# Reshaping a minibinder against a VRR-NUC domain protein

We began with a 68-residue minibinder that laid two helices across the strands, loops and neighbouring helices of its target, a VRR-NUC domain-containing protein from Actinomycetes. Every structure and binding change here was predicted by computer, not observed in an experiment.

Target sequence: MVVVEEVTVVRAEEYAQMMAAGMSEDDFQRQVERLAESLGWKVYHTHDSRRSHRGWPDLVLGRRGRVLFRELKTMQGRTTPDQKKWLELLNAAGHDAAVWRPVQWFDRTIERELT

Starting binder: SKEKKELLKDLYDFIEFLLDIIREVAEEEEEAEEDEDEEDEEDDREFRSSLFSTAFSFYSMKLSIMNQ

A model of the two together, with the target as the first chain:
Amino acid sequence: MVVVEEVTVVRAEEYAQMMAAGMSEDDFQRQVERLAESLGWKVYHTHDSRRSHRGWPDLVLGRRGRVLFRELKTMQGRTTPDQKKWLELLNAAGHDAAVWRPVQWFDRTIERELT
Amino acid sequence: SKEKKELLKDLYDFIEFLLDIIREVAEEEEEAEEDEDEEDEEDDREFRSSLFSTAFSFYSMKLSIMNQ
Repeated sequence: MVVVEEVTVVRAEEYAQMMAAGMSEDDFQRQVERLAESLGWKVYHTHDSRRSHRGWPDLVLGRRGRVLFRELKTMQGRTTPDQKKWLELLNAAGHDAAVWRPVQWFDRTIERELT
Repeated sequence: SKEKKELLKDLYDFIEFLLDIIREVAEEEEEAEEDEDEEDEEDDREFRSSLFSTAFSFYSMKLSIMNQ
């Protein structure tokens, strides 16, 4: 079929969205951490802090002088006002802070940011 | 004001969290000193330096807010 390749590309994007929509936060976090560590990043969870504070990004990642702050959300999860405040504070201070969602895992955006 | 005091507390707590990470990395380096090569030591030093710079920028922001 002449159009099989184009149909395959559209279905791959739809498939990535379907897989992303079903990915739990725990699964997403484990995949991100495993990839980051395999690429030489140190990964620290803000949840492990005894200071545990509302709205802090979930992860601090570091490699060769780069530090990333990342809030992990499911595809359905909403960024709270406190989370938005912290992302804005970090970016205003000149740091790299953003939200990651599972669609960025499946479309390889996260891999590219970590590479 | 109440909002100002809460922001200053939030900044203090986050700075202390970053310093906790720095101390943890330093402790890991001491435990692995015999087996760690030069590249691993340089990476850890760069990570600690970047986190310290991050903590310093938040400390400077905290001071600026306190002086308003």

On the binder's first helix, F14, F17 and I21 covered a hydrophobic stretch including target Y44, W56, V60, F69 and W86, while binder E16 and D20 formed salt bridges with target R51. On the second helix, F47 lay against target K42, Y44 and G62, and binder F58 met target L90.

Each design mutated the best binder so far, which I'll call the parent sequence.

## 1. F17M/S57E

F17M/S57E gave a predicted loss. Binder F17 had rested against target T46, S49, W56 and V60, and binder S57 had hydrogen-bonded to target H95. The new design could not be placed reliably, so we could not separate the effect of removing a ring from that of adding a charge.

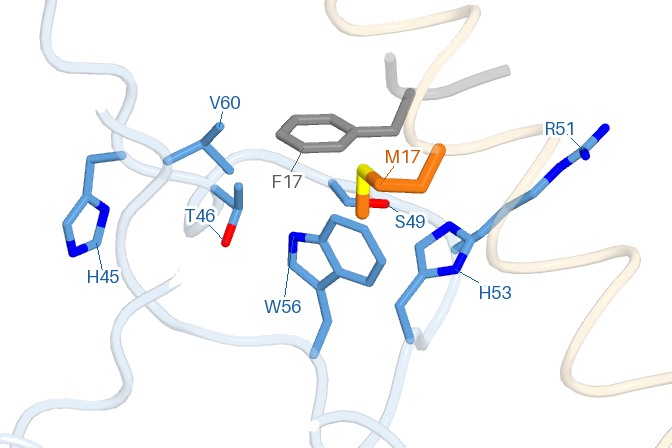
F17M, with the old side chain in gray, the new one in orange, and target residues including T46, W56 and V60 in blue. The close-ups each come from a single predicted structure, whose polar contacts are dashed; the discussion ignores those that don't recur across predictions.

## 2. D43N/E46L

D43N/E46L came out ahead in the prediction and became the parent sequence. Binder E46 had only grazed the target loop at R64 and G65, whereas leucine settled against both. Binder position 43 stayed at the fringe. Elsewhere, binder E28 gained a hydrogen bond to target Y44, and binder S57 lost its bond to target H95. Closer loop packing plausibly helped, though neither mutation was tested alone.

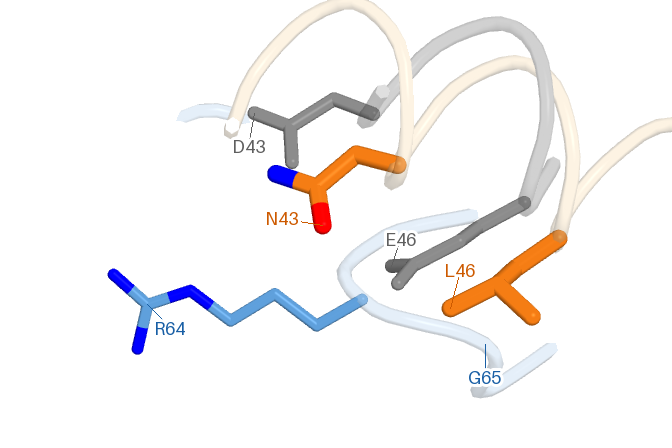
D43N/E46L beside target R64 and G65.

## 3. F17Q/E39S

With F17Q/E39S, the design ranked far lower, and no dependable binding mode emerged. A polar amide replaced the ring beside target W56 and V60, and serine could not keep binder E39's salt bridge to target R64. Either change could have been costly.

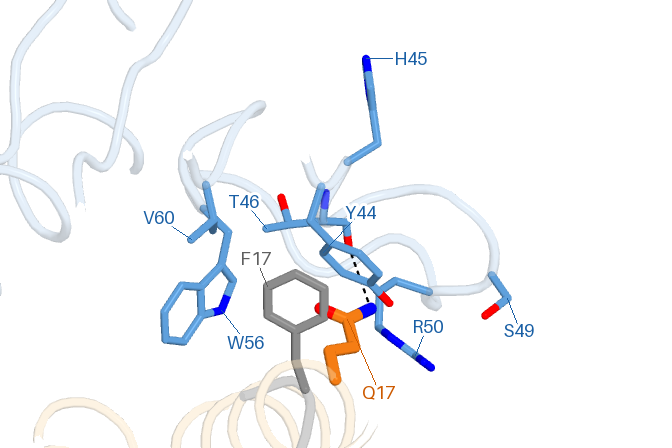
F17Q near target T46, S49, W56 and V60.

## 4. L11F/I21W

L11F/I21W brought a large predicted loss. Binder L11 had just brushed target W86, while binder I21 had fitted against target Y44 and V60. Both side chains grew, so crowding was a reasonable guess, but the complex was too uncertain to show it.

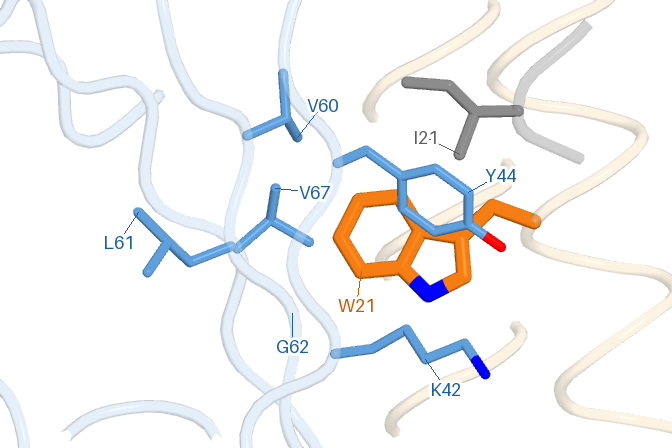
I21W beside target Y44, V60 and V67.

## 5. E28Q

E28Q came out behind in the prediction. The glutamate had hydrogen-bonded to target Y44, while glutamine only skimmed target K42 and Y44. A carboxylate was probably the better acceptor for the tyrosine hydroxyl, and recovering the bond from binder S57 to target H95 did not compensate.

========

## Your objective
Above are the records; from them, give again exactly the lines from the one containing "Each design mutated" through the one containing "F17M/S57E gave a", both included.

## Output of the task
Each design mutated the best binder so far, which I'll call the parent sequence.

## 1. F17M/S57E

F17M/S57E gave a predicted loss. Binder F17 had rested against target T46, S49, W56 and V60, and binder S57 had hydrogen-bonded to target H95. The new design could not be placed reliably, so we could not separate the effect of removing a ring from that of adding a charge.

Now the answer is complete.